The reason is that 'local by default' does not mix well with
lexical scoping. The languages that use this either do not
have proper lexical scoping (and thus don't have the problem)
or need some ugly workarounds. It's a common language design
mistake (IMHO).

Proper lexical scoping really requires that you have a choice
between mutating a binding (assignment) and creating a new
binding (declaration). Alas, the 'local by default' rule mixes
them and makes an assignment do both. Consequently you cannot
modify a variable in an outer scope with a simple assignment
(because that would create a new local variable with the same
name).

Unless of course you introduce an extra declaration to make up
for this. E.g. in Python this is the 'global' statement. But
this only allows you access to the outermost scope (module level).
This has little to do with proper lexical scoping.

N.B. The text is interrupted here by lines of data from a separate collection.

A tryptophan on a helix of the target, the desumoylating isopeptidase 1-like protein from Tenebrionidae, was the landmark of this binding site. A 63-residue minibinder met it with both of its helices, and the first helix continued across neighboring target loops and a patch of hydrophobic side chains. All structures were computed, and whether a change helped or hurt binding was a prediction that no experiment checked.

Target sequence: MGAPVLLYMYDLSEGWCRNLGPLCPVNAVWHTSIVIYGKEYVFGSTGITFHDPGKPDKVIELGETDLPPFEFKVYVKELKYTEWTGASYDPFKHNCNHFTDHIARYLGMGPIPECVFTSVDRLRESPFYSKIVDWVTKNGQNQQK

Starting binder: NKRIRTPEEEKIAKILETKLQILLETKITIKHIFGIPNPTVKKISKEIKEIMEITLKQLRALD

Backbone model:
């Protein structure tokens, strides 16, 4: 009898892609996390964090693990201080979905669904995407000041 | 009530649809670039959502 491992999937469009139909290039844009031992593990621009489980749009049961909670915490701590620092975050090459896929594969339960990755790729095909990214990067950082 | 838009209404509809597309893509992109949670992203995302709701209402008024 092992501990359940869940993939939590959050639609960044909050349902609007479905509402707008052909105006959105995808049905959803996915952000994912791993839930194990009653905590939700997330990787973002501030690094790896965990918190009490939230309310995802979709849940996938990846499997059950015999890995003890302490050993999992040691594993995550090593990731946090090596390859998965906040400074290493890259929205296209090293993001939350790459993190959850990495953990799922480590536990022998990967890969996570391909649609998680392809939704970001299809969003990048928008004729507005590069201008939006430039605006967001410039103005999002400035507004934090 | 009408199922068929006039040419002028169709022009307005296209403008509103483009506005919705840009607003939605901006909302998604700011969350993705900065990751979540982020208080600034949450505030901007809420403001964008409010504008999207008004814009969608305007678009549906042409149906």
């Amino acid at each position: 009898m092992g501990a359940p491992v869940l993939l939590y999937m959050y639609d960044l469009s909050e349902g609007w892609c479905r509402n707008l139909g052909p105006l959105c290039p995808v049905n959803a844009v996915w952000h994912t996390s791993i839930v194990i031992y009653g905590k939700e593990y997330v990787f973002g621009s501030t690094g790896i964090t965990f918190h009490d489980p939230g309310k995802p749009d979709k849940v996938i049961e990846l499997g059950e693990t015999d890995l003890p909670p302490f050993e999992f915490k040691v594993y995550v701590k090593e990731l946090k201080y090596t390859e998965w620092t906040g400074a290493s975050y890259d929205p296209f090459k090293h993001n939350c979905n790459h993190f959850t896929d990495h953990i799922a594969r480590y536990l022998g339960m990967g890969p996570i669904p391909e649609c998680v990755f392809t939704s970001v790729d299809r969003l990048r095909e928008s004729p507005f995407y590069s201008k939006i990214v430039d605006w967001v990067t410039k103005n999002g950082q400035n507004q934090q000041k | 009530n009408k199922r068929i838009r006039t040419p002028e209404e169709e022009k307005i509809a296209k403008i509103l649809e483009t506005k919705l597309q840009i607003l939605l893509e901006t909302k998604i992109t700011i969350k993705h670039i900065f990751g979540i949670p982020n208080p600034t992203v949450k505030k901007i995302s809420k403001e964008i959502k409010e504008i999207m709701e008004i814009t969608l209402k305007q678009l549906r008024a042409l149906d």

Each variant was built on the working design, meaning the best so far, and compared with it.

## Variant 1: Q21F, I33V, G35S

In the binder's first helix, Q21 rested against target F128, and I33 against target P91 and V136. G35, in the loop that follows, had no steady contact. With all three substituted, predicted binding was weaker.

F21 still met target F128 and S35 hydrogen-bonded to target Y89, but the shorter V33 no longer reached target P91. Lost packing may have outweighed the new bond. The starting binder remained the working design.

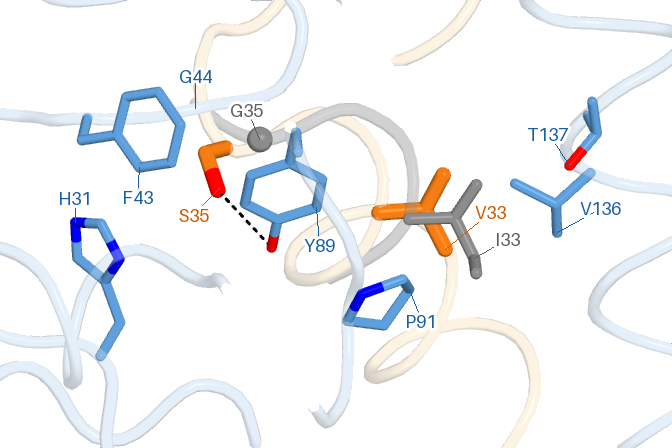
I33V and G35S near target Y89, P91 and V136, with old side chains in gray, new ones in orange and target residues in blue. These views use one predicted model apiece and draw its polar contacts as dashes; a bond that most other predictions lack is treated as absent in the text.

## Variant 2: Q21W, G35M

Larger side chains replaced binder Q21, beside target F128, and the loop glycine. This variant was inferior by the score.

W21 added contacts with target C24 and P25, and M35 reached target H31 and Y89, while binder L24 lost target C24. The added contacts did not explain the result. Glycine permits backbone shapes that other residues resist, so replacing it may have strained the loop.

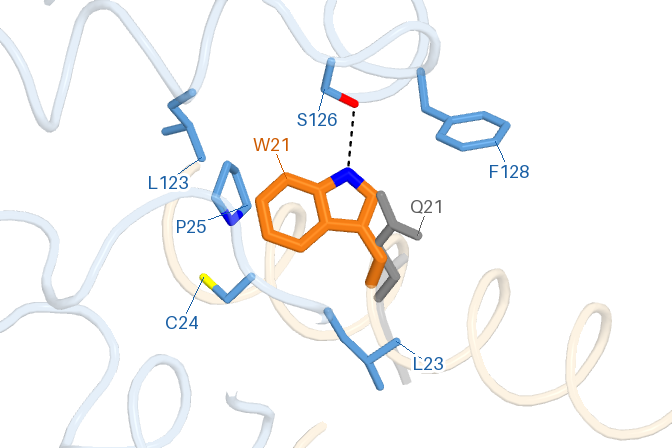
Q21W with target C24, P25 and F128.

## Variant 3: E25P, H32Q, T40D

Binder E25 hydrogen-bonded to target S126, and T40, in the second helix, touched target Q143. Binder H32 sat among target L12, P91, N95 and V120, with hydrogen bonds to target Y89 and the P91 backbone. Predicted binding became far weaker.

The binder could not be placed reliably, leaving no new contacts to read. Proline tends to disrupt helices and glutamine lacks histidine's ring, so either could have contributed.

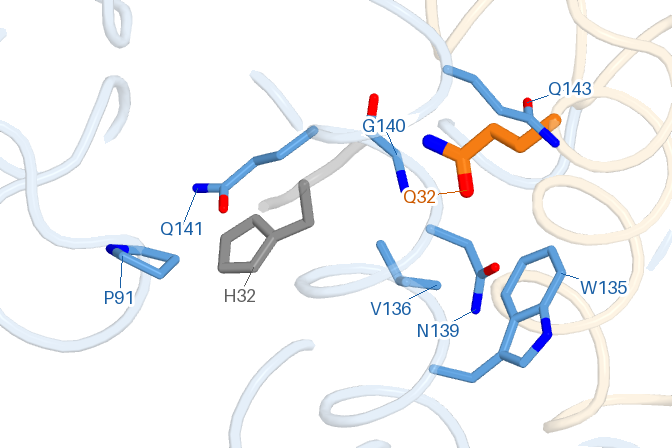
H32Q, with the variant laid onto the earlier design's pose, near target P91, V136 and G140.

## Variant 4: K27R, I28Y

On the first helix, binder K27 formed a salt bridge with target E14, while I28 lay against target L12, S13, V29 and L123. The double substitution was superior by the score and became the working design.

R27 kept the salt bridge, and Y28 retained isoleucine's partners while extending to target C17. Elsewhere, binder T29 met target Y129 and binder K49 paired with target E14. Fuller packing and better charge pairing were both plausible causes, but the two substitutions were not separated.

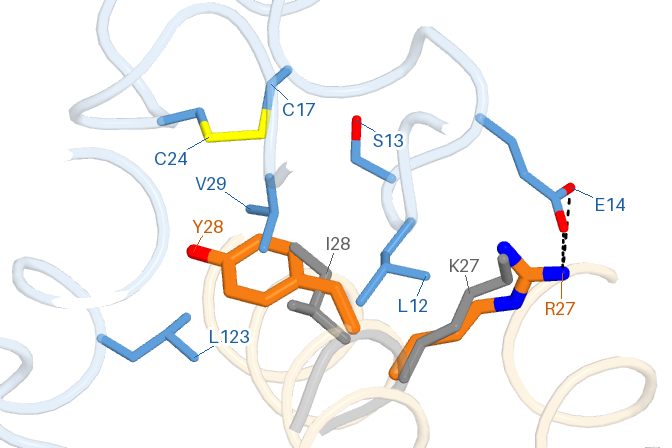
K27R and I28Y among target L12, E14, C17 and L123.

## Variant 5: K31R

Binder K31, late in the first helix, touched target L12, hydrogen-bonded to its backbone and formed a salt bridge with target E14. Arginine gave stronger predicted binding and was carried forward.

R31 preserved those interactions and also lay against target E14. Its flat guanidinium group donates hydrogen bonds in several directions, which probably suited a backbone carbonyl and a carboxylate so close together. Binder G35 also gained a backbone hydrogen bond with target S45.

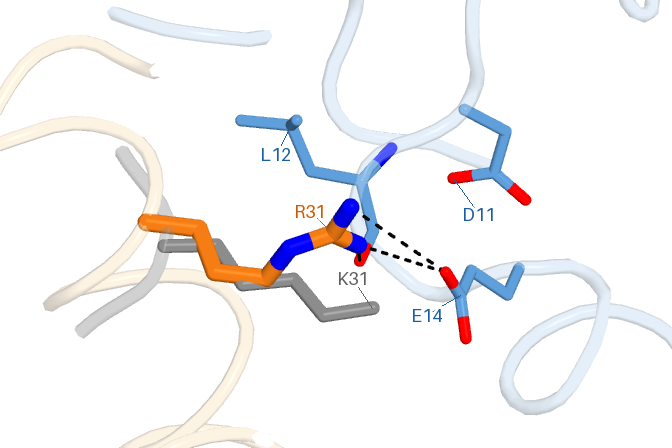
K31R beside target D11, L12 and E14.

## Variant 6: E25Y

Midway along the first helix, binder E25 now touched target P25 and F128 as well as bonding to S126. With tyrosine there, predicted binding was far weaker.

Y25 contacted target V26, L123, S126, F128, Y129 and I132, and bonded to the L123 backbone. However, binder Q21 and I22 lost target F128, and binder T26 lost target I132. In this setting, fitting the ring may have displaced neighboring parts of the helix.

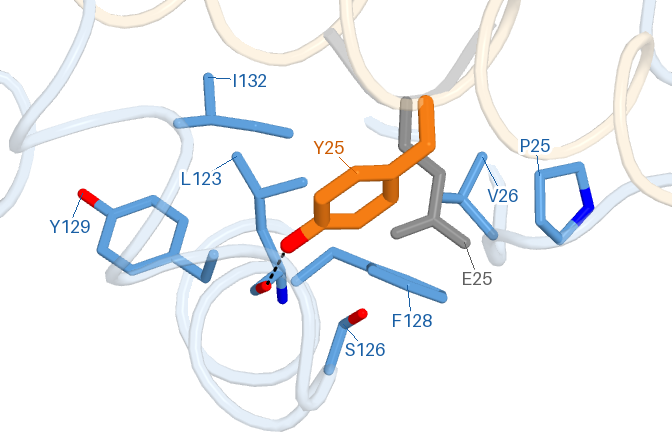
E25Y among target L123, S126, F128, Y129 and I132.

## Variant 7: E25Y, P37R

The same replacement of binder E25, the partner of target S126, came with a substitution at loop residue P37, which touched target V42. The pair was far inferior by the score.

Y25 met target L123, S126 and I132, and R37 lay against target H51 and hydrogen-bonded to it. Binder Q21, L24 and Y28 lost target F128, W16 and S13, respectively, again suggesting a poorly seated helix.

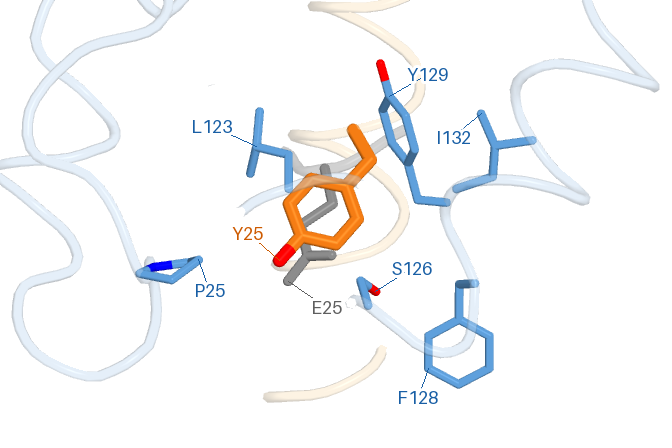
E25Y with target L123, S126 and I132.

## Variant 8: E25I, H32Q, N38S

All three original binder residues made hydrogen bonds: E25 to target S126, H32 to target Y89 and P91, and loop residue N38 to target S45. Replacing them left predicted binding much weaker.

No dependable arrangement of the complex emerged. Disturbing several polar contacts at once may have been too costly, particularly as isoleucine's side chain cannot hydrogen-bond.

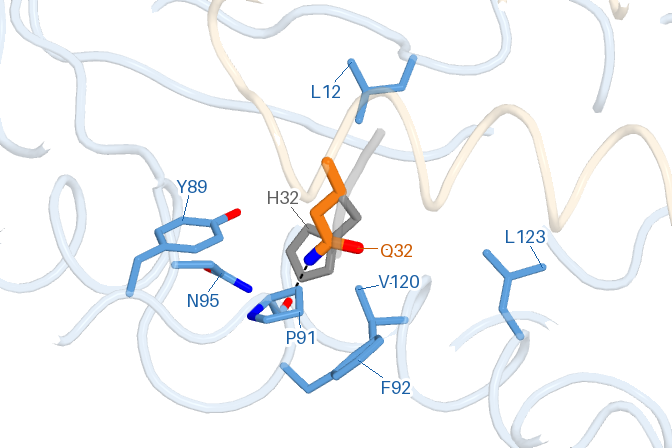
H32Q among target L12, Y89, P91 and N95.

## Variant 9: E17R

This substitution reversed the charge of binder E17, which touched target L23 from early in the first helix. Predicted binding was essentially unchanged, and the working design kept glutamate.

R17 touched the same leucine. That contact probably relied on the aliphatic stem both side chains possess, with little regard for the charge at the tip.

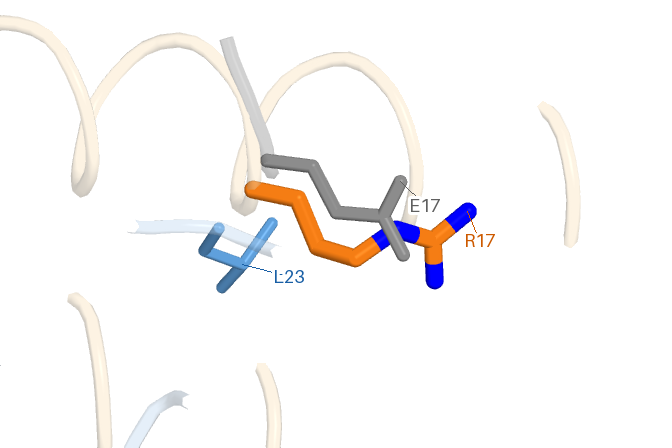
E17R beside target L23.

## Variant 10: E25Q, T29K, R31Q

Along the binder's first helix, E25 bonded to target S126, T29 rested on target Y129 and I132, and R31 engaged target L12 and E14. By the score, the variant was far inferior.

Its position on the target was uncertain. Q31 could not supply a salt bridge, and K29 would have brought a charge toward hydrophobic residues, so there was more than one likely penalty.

The only real workaround in Python is to create a mutable
container (a list) in the outer scope. But then you have to use
list access and list assignment everywhere (x[1] = x[1] + 1).
Yuck. That's why closures in Python are ... uh ... unpopular.

To avoid making this a Python flamefest, here's an insight
from Ruby's language designer:

| [...] I needed block local variables, so I made the current local
| variable scoping rule, which is "when a new local variable
| appears first in a block, it is valid only in the block".
|
| And *I was wrong*. This rule is the single biggest design flaw
| in Ruby. You have to care about local variable name conflict,
| and you will have totally different result (without error)
| if they conflict.
|
| So, we are talking about a part of many-year-long effort of
| fixing this flaw. [...]
|
| [ http://www.rubygarden.org/ruby?LocalVariablesAndBlocks ]

>  So far I thought it was safer if variables are local by default, so  
> code can't accidentally change another object's variables (e.g.  
> during a recursive call).

You can add metamethods to the globals table to catch undefined
reads/writes and print a warning or stop with an error. Lua 5.1
has a command line option '-w' that does this for undefined reads.


BTW: Two weeks ago I found something related (well, a bit):

       http://opal.cabochon.com/~stevey/sokoban/

This is an interesting comparison of dynamic languages for the
Java VM (Jython, Groovy, NetRexx, ...). The author wrote the
same program (Sokoban) in different languages and discusses the
pros and cons of each language (language design, not benchmarks).
He talks about the above problem, too.